Santa Clara Water District Keeps Steelhead Trout Moving
Looking upstream of Stevens Creek during the early phase of excavation work.

Thanks to the Santa Clara Valley Water District, fish can swim upstream again to spawn and will be able to do so for many years to come.

In 2015, after 18 years of planning and collaborating with the California Department of Fish and Wildlife (CDFW), the district completed the first of three fish passage projects that will allow the endangered steelhead trout and other fish to swim under bridges and migrate to their spawning grounds.

In the Stevens Creek-Evelyn Bridge Fish Passage Project, a 10-person crew worked for nearly two months to remove two concrete weirs and excavate a low-flow channel with grade control structures. The modifications slowed down the creek’s flow so that fish can easily swim under the bridge and use a newly constructed fish ladder. To prevent future erosion and help direct the stream flow, the workers lined the channel with rocks and gravel.

Undoing damage

Stevens Creek supports a self-sustaining population of winter steelhead and had been identified by CDFW as the area’s prime steelhead habitat. Accumulated sediment and erosive flow patterns upstream and downstream of the 14-foot-wide, 469-foot-long culvert at the Evelyn Bridge diverted the flow and created dry areas in the creek that impeded steelhead migration.

Crews replaced a high-maintenance fish ladder that accumulated debris and was ineffective for migrating fish. A new weir-type ladder with a scouring pool allows continuous, unobstructed passage for steelhead. The total project cost was nearly $850,000. “The scouring pools allow the fish to rest before continuing upstream to spawn,” says Melissa Moore, associate water resources specialist for the district, based in Mountain View.

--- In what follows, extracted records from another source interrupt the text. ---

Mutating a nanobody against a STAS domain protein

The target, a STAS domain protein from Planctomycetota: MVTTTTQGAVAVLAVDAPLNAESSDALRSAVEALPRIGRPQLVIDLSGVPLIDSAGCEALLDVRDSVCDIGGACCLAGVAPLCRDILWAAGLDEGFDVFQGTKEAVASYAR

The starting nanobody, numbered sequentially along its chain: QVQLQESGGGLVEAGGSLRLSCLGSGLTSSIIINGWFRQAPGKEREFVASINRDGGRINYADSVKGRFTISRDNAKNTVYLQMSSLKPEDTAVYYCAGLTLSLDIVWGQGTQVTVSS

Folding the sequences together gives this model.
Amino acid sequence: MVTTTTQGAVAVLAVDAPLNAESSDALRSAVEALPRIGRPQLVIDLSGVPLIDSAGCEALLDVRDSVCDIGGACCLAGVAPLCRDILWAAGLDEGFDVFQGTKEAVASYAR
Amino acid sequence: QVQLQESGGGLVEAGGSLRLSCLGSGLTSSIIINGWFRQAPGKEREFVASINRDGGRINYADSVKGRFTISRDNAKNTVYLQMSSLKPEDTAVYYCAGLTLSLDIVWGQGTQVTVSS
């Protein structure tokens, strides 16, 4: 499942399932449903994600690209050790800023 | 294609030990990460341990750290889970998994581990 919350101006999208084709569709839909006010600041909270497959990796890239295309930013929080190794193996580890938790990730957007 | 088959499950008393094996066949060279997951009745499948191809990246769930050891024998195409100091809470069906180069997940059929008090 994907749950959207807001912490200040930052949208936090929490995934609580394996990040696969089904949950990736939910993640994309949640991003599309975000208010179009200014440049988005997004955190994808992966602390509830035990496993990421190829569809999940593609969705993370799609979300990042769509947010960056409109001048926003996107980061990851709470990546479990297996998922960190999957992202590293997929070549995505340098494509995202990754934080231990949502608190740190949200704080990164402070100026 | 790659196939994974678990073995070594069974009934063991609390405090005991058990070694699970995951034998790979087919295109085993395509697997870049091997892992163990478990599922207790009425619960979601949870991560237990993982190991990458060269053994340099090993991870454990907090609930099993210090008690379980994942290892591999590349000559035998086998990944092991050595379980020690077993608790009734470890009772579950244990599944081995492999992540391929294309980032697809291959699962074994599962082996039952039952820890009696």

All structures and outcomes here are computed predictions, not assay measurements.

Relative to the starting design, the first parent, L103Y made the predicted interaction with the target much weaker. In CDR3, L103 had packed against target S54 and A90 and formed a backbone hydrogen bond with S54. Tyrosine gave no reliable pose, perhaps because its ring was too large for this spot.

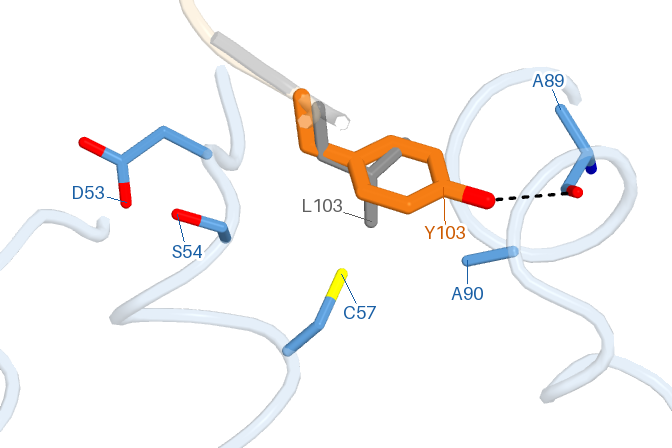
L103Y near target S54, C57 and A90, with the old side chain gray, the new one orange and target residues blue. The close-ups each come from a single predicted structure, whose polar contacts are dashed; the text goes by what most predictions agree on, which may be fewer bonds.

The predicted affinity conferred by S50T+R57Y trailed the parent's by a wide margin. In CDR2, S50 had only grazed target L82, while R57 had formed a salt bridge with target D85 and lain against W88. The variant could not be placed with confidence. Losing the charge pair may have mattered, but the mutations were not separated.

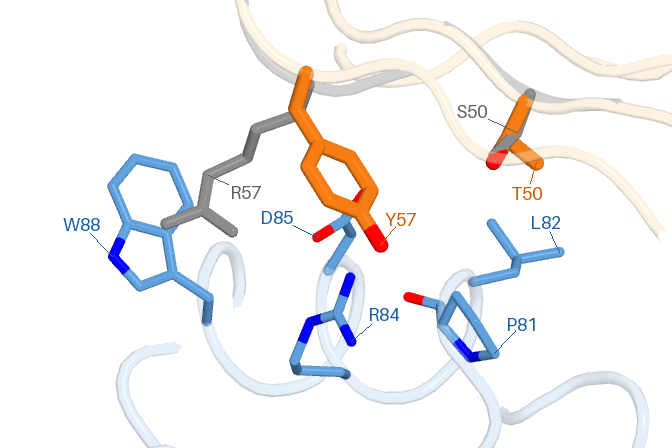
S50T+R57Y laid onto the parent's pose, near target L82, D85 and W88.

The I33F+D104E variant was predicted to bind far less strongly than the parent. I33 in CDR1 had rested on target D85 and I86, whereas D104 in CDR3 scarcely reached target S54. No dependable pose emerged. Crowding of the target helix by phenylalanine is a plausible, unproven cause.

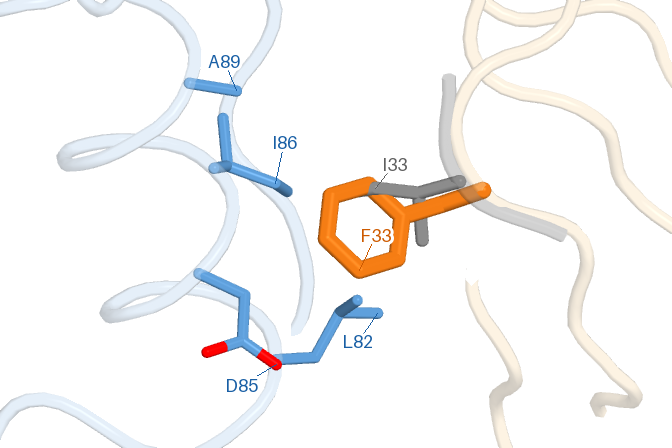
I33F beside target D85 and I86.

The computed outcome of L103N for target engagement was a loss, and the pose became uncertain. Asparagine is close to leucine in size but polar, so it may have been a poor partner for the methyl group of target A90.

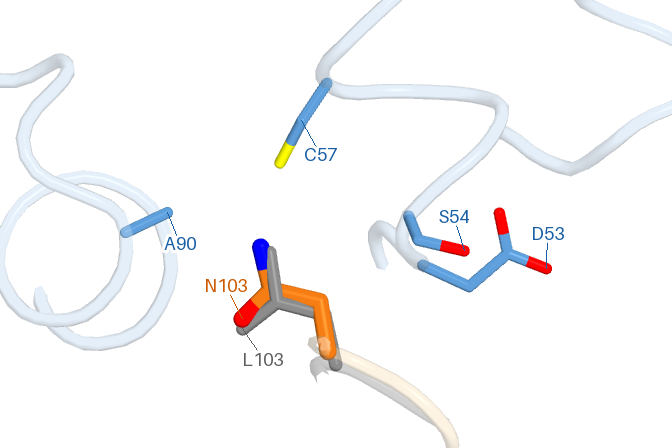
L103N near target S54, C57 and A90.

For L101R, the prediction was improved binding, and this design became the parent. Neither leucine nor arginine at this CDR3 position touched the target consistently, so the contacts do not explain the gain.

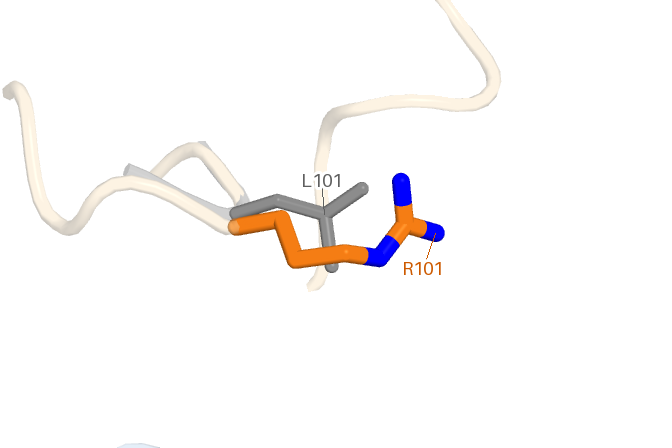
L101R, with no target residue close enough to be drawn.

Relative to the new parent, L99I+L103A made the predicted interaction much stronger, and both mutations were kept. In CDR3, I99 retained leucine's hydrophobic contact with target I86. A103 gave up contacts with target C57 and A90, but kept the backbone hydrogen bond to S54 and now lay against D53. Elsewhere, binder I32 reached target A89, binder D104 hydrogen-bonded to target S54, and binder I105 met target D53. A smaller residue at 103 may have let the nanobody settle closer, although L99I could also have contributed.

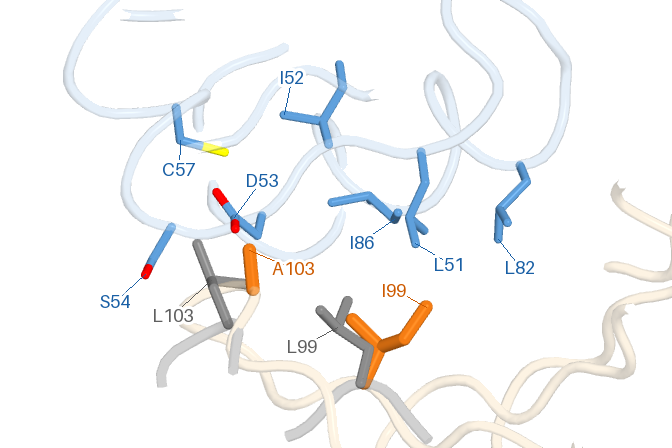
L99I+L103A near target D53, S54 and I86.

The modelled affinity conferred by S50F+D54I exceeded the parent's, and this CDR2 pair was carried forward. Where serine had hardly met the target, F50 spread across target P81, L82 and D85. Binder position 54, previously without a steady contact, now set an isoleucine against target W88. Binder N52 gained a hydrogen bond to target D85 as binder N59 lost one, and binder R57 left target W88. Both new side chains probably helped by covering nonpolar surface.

The weir-and-pool design is one of the oldest styles of fish ladders. It uses a series of small dams and pools of regular length to create a long, sloping channel for fish to travel around obstructions. Spawning habitat can be lost or damaged by culverts if sediment accumulates and alters stream flow patterns or water velocity. It’s important for the fish to reach the upper portions of the watershed because fry produced there then have access to the entire downstream watershed for rearing.

Part of the plan

The water district has made it a priority to help restore and maintain a healthy steelhead population in Santa Clara County. In 1997, a group of conservation organizations including Trout Unlimited complained that water district operations were not allowing adequate flows for the protection of fisheries in Stevens Creek and two other watersheds. As a result, the water district and CDFW collaborated to develop a fish habitat and conservation plan.

District representatives presented the plan at a general public meeting in November 2009. In 2012, county voters approved what is called the Safe, Clean Water and Natural Flood Protection Program, a 15-year program designed to match the community’s needs and values. Redesign and reconstruction of fish ladders was a part of the plan.

Improving fish passage within the Stevens Creek corridor, where summer flows are low, was considered critical to sustaining and enhancing the steelhead population. Low summer flows are caused mainly by limited releases from the 91-acre Stevens Creek Reservoir, nearly 9 miles upstream.

Steelhead typically ascend streams to the upper tributaries where conditions are most suitable for successful emergence of fry, says Moore. Juvenile steelhead may spend up to seven years in freshwater before migrating to the San Francisco Bay and Pacific Ocean to feed and mature. They can then remain at sea for up to three years before returning to freshwater to spawn. Their maximum age is about 11 years.

Benefits for all

The water district expects an annual savings of about $12,000 in operation and maintenance costs from reduced routine maintenance and debris removal at the new fish ladder. The project’s overall success will be determined by the ability to maintain adequate flow in the natural stream channel during low flows. The stream will be monitored for five years to verify the fishes’ migration success under variations in flow and annual rainfall.

Stakeholders and more than 40 citizens met last January to celebrate completion of the fish passage project. Celebratory remarks and speeches were made by the mayor of Mountain View, city council members and members of various environmental and community organizations, including International Federation of Fly Fishers.

“The ribbon cutting was a real big deal to us,” says Moore. “It was the first environmental project completed under the voter-approved 15-year program.”

To commemorate the project and thank the city of Mountain View for the use of its land, the water district plans to provide an interpretive bench that will showcase information about the project and steelhead trout. The bench will be installed next to a pedestrian pathway at the Evelyn Bridge with a view of Stevens Creek.